* [What this task involves]
Print exactly, and only, the lines from the one containing "For VH Arg53→His, VH" through the last line of the records below, both included; leave out the pictures.

*** Record extracts Section Begins ***

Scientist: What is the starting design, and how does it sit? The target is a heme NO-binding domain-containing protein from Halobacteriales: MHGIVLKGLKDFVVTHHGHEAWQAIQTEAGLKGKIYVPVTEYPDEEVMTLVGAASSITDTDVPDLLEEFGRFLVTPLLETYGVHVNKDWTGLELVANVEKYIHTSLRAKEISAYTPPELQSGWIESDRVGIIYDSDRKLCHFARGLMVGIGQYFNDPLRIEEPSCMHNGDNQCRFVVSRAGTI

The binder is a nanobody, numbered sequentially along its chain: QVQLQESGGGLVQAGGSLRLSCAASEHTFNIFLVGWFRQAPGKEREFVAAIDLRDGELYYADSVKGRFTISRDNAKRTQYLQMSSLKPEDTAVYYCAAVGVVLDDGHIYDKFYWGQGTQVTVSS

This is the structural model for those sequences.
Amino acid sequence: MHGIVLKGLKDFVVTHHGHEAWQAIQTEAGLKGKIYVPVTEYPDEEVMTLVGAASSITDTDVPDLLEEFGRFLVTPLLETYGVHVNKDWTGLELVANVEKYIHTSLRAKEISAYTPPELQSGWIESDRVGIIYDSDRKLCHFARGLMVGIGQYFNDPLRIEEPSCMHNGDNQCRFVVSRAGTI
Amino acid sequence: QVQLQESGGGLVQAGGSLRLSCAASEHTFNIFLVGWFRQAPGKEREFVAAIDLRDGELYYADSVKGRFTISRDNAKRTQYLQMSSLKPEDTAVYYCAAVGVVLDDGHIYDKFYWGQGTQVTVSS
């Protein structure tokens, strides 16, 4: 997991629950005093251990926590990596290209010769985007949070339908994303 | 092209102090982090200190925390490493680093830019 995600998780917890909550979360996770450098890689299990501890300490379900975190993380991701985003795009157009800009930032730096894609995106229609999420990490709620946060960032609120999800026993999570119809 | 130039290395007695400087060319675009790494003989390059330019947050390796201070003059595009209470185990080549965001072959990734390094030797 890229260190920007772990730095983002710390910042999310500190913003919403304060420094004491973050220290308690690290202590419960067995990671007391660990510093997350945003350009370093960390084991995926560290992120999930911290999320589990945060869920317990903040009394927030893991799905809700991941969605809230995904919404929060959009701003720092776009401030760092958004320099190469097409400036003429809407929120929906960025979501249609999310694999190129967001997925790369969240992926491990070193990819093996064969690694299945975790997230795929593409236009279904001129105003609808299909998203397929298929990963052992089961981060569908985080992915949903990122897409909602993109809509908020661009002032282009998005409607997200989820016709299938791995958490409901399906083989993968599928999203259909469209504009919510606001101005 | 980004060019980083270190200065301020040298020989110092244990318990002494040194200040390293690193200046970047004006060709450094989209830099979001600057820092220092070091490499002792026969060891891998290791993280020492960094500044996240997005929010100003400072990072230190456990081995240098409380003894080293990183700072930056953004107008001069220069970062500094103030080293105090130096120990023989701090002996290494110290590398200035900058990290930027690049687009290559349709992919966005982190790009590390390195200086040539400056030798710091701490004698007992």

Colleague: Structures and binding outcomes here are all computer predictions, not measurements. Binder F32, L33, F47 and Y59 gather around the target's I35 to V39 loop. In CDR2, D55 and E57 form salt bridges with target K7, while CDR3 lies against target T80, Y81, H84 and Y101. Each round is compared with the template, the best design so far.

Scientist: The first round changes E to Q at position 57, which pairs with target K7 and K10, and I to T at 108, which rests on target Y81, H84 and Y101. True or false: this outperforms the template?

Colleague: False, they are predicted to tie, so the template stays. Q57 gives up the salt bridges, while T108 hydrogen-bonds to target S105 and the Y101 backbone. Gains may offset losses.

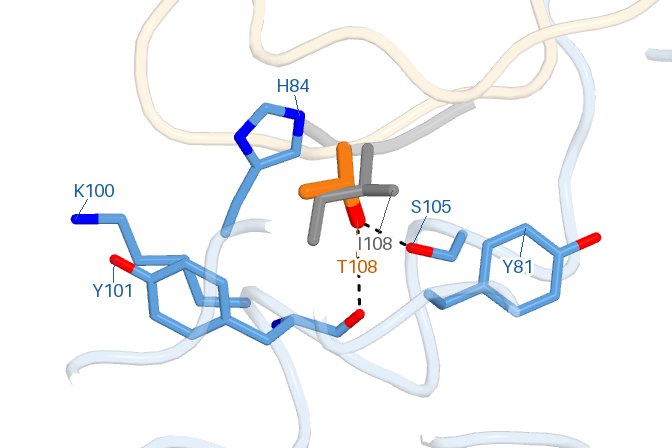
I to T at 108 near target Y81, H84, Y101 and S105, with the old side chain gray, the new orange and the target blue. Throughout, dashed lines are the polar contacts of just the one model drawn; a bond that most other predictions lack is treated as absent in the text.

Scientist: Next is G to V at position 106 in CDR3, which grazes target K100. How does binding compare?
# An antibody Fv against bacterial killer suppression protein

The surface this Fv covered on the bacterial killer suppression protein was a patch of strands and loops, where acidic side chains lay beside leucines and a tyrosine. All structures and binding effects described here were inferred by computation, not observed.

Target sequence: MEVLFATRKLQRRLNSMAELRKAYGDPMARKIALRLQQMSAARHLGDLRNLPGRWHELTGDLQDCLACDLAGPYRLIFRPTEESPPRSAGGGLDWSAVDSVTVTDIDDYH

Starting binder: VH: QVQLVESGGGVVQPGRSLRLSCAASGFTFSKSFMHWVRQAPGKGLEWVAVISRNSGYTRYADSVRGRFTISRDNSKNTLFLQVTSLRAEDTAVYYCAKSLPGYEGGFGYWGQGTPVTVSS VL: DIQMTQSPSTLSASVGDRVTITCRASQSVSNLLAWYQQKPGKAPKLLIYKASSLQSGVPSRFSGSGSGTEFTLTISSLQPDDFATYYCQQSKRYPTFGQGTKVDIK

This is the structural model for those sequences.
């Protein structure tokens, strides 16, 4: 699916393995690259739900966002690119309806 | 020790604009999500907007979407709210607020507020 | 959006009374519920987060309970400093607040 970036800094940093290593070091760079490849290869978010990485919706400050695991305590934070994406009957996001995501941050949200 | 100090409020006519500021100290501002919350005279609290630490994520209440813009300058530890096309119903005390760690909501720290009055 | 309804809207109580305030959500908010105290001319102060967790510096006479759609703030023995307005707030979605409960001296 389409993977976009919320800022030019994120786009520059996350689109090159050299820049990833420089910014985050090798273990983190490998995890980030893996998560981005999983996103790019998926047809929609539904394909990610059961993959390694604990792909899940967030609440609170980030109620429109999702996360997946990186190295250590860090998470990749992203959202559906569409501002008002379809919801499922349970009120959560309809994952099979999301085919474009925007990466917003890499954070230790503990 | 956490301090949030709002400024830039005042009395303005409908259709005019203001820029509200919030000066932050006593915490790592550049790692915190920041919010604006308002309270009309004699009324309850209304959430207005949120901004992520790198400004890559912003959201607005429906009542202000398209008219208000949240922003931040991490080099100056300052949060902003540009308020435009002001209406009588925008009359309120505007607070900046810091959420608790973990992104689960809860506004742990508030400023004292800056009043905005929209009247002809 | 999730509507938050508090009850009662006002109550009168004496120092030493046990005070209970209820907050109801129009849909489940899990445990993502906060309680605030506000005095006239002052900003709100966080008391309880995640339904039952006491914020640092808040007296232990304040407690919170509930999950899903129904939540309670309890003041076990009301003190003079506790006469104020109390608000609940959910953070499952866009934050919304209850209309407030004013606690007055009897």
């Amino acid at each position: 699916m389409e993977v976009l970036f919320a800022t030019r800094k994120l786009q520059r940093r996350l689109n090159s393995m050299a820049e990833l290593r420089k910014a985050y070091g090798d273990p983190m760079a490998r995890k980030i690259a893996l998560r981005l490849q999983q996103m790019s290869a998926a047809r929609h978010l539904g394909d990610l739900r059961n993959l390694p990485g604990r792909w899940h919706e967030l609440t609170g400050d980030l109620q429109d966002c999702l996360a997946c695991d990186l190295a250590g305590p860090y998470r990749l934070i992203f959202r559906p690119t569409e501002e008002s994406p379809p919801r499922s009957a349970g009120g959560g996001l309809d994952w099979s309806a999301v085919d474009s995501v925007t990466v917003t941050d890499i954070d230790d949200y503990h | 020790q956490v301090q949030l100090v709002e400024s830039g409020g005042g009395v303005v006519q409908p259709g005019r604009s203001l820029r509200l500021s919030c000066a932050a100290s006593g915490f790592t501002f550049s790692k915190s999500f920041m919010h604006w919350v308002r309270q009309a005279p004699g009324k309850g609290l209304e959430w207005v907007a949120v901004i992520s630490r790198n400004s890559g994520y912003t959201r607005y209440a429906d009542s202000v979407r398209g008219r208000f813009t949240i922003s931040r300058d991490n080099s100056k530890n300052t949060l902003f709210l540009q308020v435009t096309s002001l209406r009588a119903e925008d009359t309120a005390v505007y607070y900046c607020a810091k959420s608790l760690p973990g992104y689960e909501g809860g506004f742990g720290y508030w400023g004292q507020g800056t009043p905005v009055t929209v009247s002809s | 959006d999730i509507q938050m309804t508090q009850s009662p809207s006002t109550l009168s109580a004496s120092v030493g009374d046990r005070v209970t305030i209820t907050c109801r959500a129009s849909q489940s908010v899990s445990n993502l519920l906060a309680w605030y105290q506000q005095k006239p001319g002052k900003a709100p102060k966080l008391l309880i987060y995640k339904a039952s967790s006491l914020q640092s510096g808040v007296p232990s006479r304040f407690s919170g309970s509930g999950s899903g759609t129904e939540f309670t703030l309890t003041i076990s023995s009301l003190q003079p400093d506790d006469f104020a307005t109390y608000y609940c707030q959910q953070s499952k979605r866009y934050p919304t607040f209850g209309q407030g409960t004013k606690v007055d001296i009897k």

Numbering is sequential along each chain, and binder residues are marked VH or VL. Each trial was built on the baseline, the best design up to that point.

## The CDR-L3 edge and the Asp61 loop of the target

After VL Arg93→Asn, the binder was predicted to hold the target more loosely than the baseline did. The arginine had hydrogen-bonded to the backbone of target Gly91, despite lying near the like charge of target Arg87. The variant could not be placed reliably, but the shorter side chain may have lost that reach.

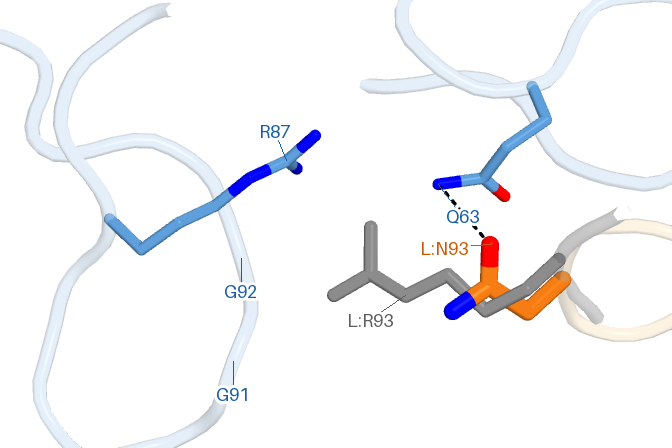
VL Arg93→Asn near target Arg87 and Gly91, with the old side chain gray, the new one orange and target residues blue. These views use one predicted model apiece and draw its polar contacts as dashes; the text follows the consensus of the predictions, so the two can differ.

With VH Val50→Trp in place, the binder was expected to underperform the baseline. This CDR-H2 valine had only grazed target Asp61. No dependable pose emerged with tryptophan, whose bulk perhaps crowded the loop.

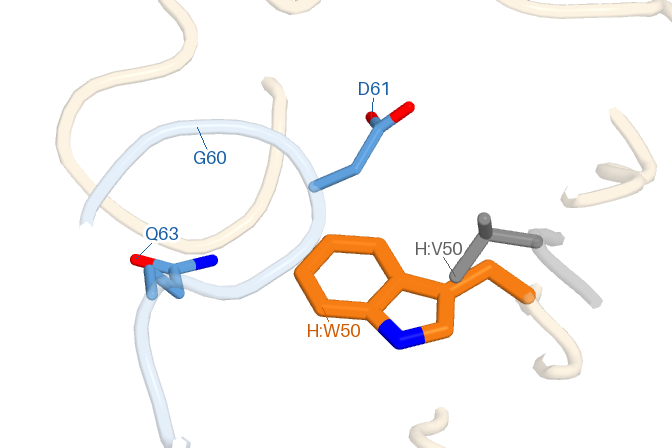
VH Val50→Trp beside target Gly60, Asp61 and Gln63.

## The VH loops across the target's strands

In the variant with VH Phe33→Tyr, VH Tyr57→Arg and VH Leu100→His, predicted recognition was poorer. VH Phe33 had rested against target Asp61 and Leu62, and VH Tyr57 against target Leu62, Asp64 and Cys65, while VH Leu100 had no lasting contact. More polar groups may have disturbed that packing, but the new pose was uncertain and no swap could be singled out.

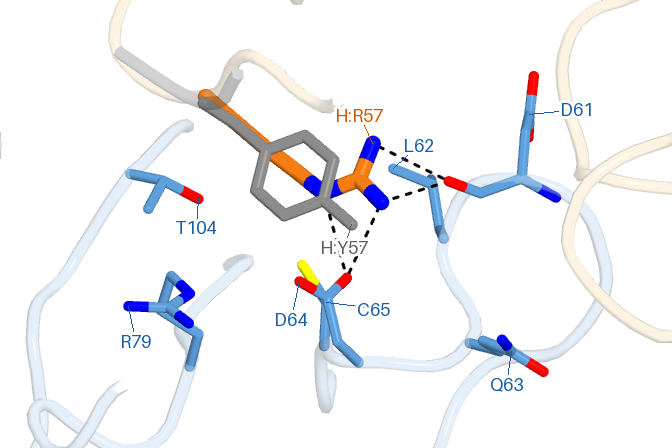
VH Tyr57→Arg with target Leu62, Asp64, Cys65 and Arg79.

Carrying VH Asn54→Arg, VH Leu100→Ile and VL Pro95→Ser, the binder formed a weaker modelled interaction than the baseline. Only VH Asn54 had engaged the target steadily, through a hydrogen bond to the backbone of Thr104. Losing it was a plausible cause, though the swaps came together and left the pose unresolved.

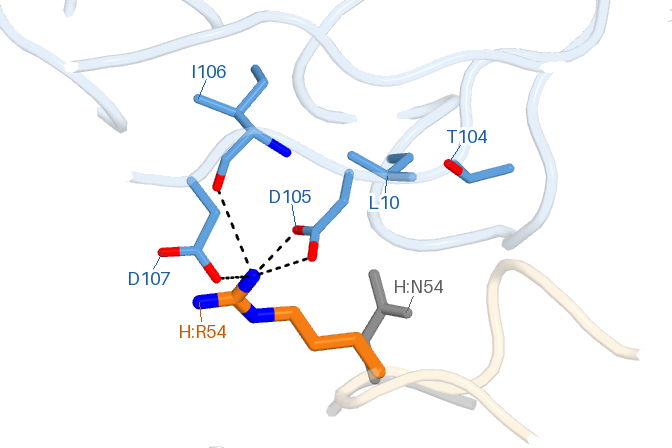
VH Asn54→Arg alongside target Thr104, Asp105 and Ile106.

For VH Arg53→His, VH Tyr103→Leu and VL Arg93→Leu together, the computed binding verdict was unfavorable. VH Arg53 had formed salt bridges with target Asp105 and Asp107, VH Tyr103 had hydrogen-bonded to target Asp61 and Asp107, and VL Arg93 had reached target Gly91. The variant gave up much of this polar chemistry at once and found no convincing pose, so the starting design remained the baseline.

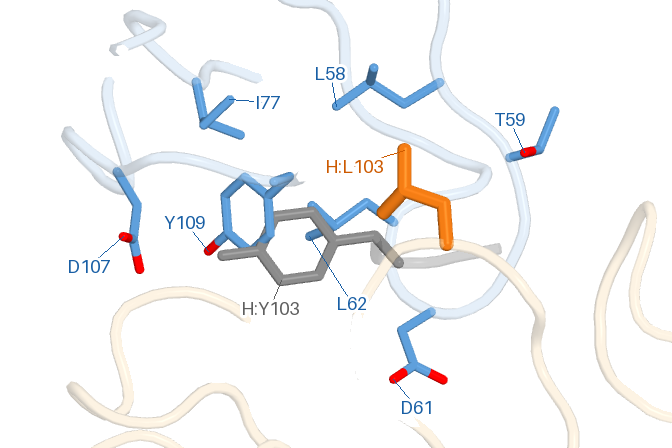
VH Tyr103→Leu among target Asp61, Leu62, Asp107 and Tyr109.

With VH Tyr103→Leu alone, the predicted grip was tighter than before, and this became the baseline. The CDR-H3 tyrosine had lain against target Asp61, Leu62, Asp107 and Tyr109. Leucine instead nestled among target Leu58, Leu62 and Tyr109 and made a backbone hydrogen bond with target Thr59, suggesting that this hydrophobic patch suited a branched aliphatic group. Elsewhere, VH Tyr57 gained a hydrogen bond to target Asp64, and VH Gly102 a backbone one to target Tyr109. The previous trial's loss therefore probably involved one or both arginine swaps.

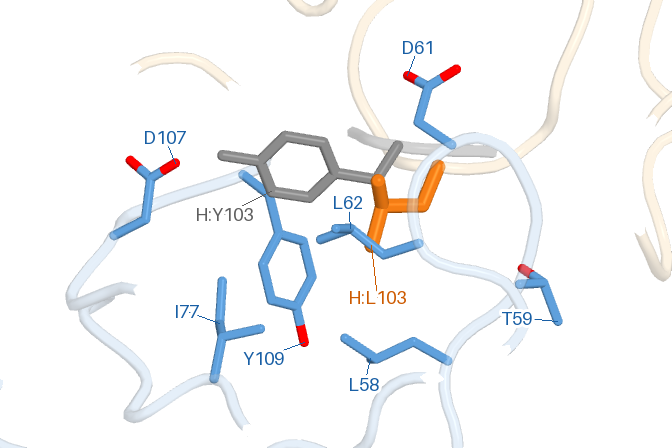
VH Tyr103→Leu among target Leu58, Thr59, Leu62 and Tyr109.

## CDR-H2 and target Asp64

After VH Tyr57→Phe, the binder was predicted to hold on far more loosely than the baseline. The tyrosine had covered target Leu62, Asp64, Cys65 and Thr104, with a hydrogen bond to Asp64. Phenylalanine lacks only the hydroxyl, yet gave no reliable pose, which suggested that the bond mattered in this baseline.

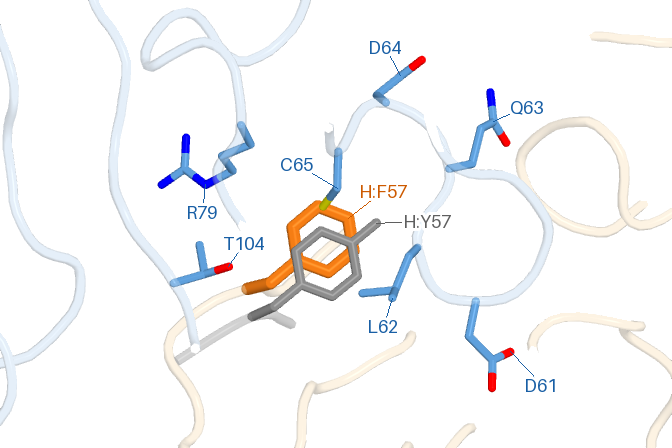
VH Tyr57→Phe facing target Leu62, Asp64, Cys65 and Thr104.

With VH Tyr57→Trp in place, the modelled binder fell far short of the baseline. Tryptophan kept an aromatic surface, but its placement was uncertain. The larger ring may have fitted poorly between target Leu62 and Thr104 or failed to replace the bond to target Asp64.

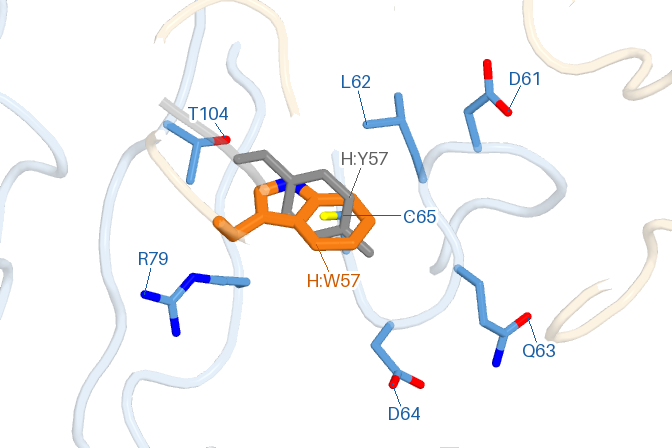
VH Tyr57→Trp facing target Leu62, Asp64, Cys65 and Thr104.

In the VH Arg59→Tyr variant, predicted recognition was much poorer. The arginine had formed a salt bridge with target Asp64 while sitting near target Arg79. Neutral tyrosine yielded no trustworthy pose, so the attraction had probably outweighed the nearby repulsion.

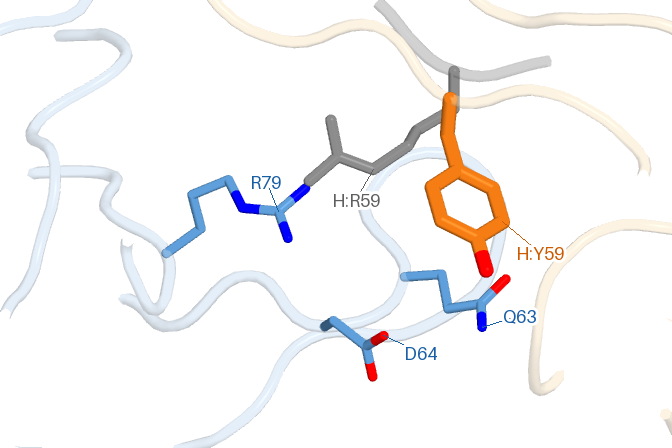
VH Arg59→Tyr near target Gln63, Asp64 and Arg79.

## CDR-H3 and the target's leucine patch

*** Record extracts Section Ends ***

* [Exercise output]
For VH Arg53→His, VH Tyr103→Leu and VL Arg93→Leu together, the computed binding verdict was unfavorable. VH Arg53 had formed salt bridges with target Asp105 and Asp107, VH Tyr103 had hydrogen-bonded to target Asp61 and Asp107, and VL Arg93 had reached target Gly91. The variant gave up much of this polar chemistry at once and found no convincing pose, so the starting design remained the baseline.

VH Tyr103→Leu among target Asp61, Leu62, Asp107 and Tyr109.

With VH Tyr103→Leu alone, the predicted grip was tighter than before, and this became the baseline. The CDR-H3 tyrosine had lain against target Asp61, Leu62, Asp107 and Tyr109. Leucine instead nestled among target Leu58, Leu62 and Tyr109 and made a backbone hydrogen bond with target Thr59, suggesting that this hydrophobic patch suited a branched aliphatic group. Elsewhere, VH Tyr57 gained a hydrogen bond to target Asp64, and VH Gly102 a backbone one to target Tyr109. The previous trial's loss therefore probably involved one or both arginine swaps.

VH Tyr103→Leu among target Leu58, Thr59, Leu62 and Tyr109.

## CDR-H2 and target Asp64

After VH Tyr57→Phe, the binder was predicted to hold on far more loosely than the baseline. The tyrosine had covered target Leu62, Asp64, Cys65 and Thr104, with a hydrogen bond to Asp64. Phenylalanine lacks only the hydroxyl, yet gave no reliable pose, which suggested that the bond mattered in this baseline.

VH Tyr57→Phe facing target Leu62, Asp64, Cys65 and Thr104.

With VH Tyr57→Trp in place, the modelled binder fell far short of the baseline. Tryptophan kept an aromatic surface, but its placement was uncertain. The larger ring may have fitted poorly between target Leu62 and Thr104 or failed to replace the bond to target Asp64.

VH Tyr57→Trp facing target Leu62, Asp64, Cys65 and Thr104.

In the VH Arg59→Tyr variant, predicted recognition was much poorer. The arginine had formed a salt bridge with target Asp64 while sitting near target Arg79. Neutral tyrosine yielded no trustworthy pose, so the attraction had probably outweighed the nearby repulsion.

VH Arg59→Tyr near target Gln63, Asp64 and Arg79.

## CDR-H3 and the target's leucine patch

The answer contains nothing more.